The other strand of the scandal is the failure to inform Vicky Phelan and all of the other women that a review was being undertaken of their tests and, even more unbelievably, the failure to inform them of the results of the review.

Ms Phelan revealed on the Ray Darcy Show on Saturday night that one of the first issues to arise when mediation was considered in her case was an insistence that she sign a confidentiality clause.

Putting such emphasis on confidentiality betrayed the overriding concern on behalf of the HSE. This must be kept under wraps. The full truth about the failure to contact so many women must not emerge. There must be no scandal, no blame, no accountability.

The position of the HSE demonstrated once more that the priority when things go wrong is to cover ass. Any concern for the patient, or client, or citizen, any urgency in fixing what is wrong, any proper perspective is relegated below the imperative to ensure that everybody can keep the head down and move past this inconvenience.

This attitude is not confined to the health sector, but endemic right across the public service.

It highlights the priority in the service to circle wagons and look after their own above all else.
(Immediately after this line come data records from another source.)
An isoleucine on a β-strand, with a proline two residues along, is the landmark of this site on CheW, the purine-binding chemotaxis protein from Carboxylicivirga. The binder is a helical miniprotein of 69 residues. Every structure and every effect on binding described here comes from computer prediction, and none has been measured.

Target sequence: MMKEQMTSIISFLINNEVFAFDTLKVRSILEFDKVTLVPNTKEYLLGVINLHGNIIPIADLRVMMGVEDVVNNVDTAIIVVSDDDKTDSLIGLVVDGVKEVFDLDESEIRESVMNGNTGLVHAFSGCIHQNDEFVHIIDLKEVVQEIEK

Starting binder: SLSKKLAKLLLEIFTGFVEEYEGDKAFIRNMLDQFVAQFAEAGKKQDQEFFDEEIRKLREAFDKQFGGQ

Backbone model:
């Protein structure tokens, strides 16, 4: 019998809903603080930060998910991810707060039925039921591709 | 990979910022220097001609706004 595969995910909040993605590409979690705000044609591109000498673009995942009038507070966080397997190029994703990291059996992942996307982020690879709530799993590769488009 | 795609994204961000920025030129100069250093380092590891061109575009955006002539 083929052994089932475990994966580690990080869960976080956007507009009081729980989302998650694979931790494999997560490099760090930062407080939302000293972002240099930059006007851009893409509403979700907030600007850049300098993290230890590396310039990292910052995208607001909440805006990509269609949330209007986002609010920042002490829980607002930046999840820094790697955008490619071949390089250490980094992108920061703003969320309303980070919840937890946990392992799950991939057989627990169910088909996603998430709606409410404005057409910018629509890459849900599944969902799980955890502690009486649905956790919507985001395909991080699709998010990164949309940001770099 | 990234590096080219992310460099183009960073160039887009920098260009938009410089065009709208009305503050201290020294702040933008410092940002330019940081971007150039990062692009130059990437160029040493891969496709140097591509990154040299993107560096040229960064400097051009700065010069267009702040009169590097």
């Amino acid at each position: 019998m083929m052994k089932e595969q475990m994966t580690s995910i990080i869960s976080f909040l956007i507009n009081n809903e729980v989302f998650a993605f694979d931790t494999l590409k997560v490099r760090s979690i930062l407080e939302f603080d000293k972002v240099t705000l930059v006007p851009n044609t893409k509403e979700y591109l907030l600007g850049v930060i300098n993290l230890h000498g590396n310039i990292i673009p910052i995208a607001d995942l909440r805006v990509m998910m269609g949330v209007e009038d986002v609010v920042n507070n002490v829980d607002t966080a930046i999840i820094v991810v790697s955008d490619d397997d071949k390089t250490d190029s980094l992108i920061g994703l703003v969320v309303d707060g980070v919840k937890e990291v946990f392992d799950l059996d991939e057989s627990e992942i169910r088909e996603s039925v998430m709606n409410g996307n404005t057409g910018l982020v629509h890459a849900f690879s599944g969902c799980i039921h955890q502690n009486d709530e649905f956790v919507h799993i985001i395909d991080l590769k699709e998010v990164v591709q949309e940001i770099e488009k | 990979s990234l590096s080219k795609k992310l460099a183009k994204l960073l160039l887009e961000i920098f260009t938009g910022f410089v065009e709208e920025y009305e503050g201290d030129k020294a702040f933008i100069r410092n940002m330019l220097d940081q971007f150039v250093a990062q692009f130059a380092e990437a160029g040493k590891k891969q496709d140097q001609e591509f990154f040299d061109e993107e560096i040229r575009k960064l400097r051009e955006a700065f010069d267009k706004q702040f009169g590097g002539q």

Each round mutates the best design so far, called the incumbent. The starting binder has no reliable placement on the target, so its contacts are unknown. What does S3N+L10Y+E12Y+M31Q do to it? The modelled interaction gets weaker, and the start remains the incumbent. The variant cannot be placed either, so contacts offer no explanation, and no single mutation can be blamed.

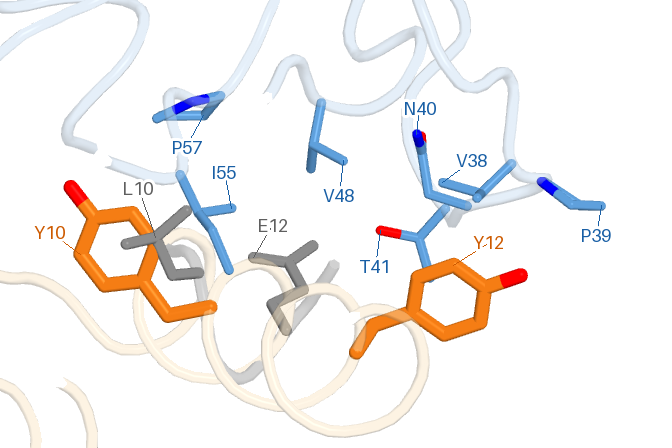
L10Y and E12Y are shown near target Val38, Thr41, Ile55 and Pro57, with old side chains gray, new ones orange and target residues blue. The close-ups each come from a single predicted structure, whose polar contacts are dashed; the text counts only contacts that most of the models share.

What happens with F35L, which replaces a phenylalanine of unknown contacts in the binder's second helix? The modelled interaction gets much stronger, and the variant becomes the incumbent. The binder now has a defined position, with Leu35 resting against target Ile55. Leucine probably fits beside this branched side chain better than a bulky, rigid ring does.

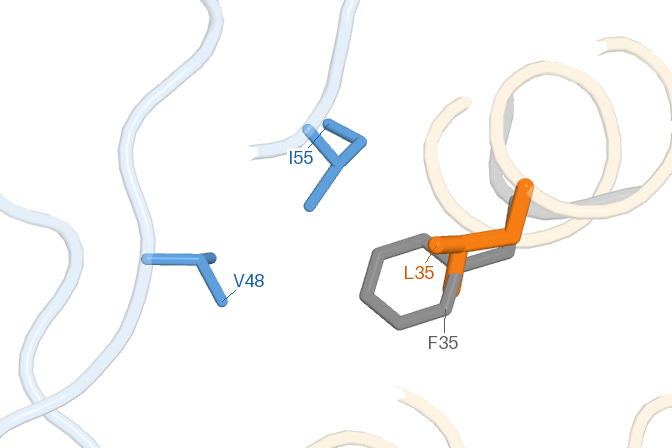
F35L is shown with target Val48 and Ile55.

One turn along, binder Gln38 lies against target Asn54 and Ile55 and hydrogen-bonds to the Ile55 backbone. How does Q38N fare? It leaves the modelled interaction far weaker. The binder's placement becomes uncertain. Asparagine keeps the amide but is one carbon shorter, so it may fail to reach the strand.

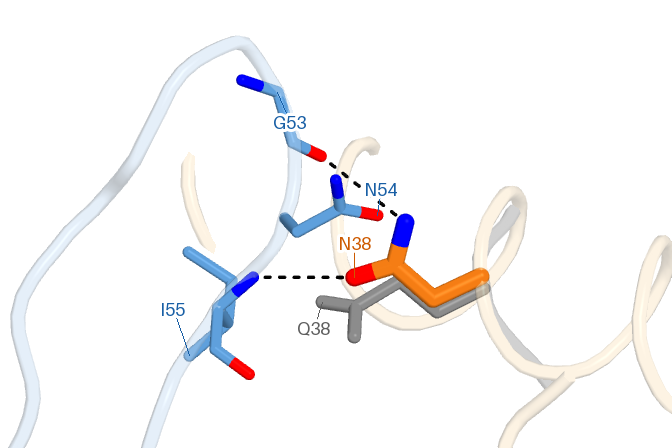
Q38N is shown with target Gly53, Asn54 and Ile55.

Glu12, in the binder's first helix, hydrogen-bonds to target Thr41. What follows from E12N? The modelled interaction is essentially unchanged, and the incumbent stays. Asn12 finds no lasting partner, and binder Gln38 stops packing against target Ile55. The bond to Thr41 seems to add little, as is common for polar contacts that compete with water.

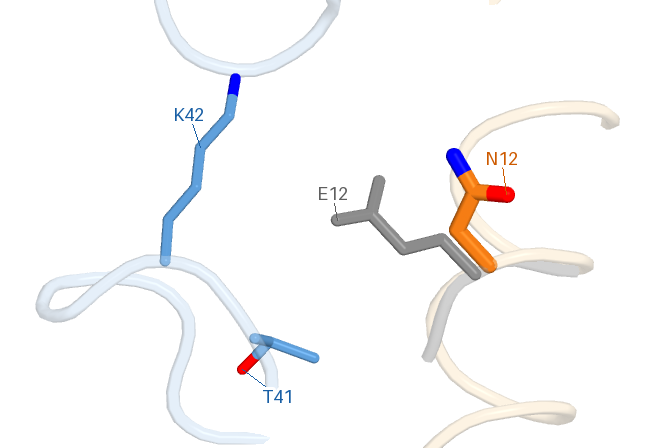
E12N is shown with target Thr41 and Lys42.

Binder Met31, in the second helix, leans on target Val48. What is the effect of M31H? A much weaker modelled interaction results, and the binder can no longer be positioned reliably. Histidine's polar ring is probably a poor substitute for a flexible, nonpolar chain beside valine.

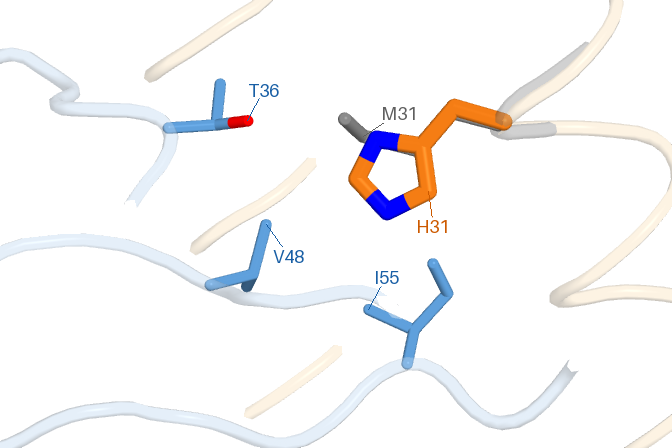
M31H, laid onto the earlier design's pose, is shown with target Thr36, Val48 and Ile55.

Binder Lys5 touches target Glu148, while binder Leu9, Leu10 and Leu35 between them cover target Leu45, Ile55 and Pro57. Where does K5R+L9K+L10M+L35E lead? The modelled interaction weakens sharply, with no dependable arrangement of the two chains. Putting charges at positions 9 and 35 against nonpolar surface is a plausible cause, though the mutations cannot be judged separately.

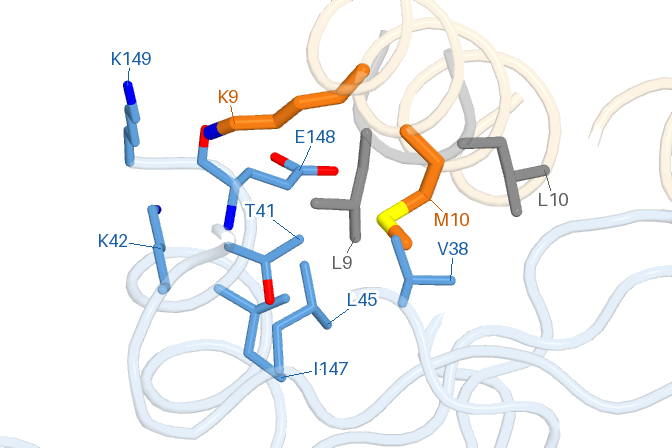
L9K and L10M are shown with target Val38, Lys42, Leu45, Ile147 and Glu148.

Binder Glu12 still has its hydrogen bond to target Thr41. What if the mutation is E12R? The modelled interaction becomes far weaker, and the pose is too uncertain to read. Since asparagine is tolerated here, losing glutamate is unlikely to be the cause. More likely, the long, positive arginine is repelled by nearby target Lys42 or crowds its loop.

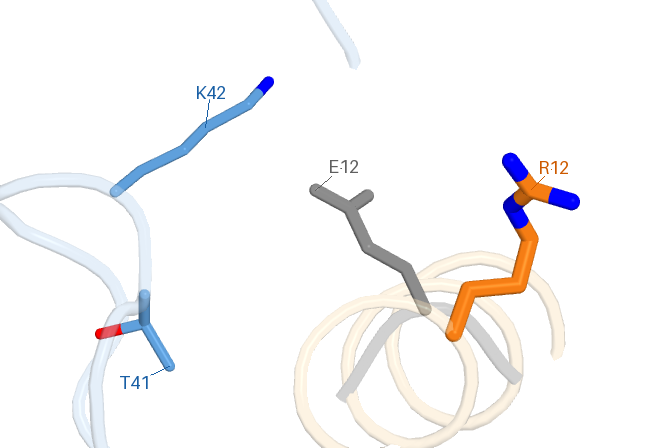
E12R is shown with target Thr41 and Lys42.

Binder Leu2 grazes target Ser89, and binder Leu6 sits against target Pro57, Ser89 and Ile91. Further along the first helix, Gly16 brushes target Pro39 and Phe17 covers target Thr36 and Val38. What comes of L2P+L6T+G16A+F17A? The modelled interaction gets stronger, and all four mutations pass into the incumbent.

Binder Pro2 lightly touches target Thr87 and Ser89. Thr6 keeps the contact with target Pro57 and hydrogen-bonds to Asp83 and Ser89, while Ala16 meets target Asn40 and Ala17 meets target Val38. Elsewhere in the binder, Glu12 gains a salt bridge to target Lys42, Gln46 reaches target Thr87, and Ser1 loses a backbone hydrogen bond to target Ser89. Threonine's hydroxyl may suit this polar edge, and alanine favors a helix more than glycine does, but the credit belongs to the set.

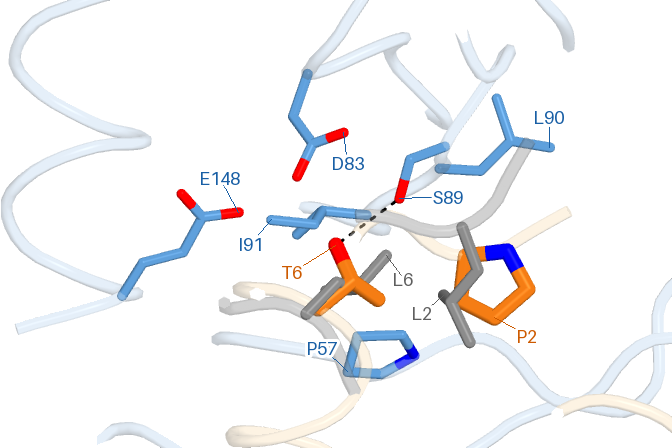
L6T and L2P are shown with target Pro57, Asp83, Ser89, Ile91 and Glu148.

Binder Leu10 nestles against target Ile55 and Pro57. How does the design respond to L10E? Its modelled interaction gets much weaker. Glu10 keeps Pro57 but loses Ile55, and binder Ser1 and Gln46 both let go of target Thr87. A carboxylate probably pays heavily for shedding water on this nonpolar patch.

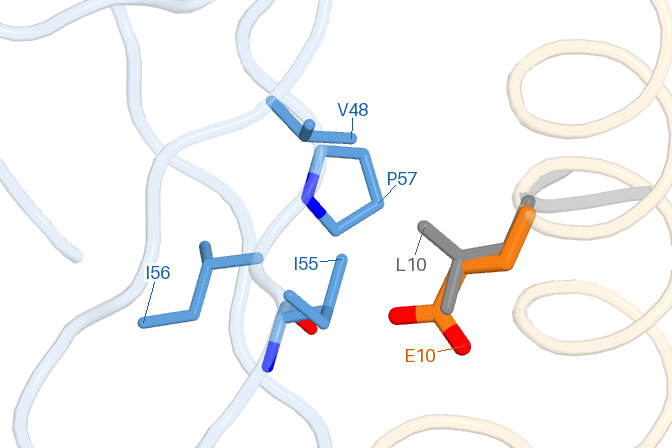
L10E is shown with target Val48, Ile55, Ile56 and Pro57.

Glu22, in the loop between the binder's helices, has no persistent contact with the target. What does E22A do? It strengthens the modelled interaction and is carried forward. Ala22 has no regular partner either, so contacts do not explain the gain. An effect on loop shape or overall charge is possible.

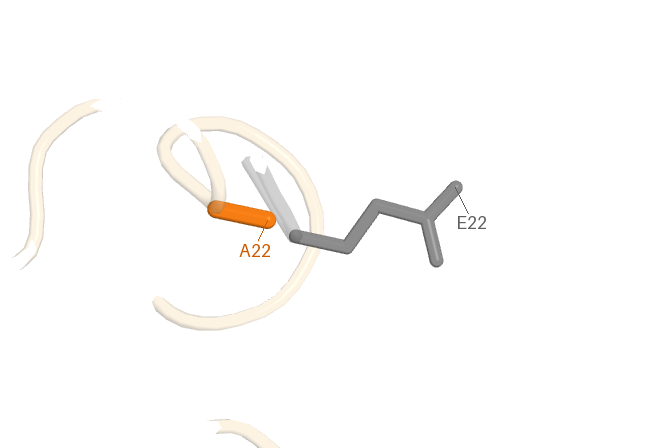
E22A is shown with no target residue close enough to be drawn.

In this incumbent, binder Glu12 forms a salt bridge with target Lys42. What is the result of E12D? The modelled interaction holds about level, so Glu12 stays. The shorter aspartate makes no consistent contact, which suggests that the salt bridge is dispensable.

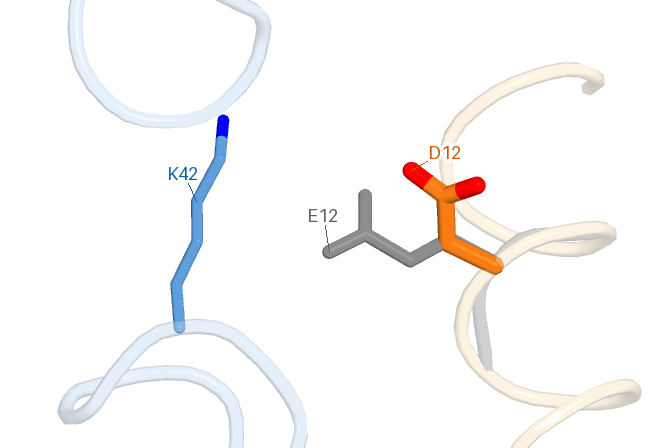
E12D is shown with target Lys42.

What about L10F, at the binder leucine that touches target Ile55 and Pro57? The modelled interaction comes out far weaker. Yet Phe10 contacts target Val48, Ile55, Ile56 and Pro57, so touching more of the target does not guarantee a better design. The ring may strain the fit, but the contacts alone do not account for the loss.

The public must get in line to be served by the public service, the requirements of and protection for staff coming before all else. Accountability is not part of the culture.

The body politic facilitates this culture and feeds off it. If public servants are not held accountable for operational culpability, how can politicians be brought to book for political culpability?

Notwithstanding the single high-profile resignation last week, that culture persists.

Vicky Phelan has done the State a major service, and done so in the most harrowing of circumstances.

Her first action in that regard was freighted with bravery. Living under the shadow of a terminal illness, and the threat that legal action might persist for years, she refused to stay quiet about what had been done to her.

The least she, and those whom she has come to represent, deserve is a change in the culture of impunity when it comes to accountability.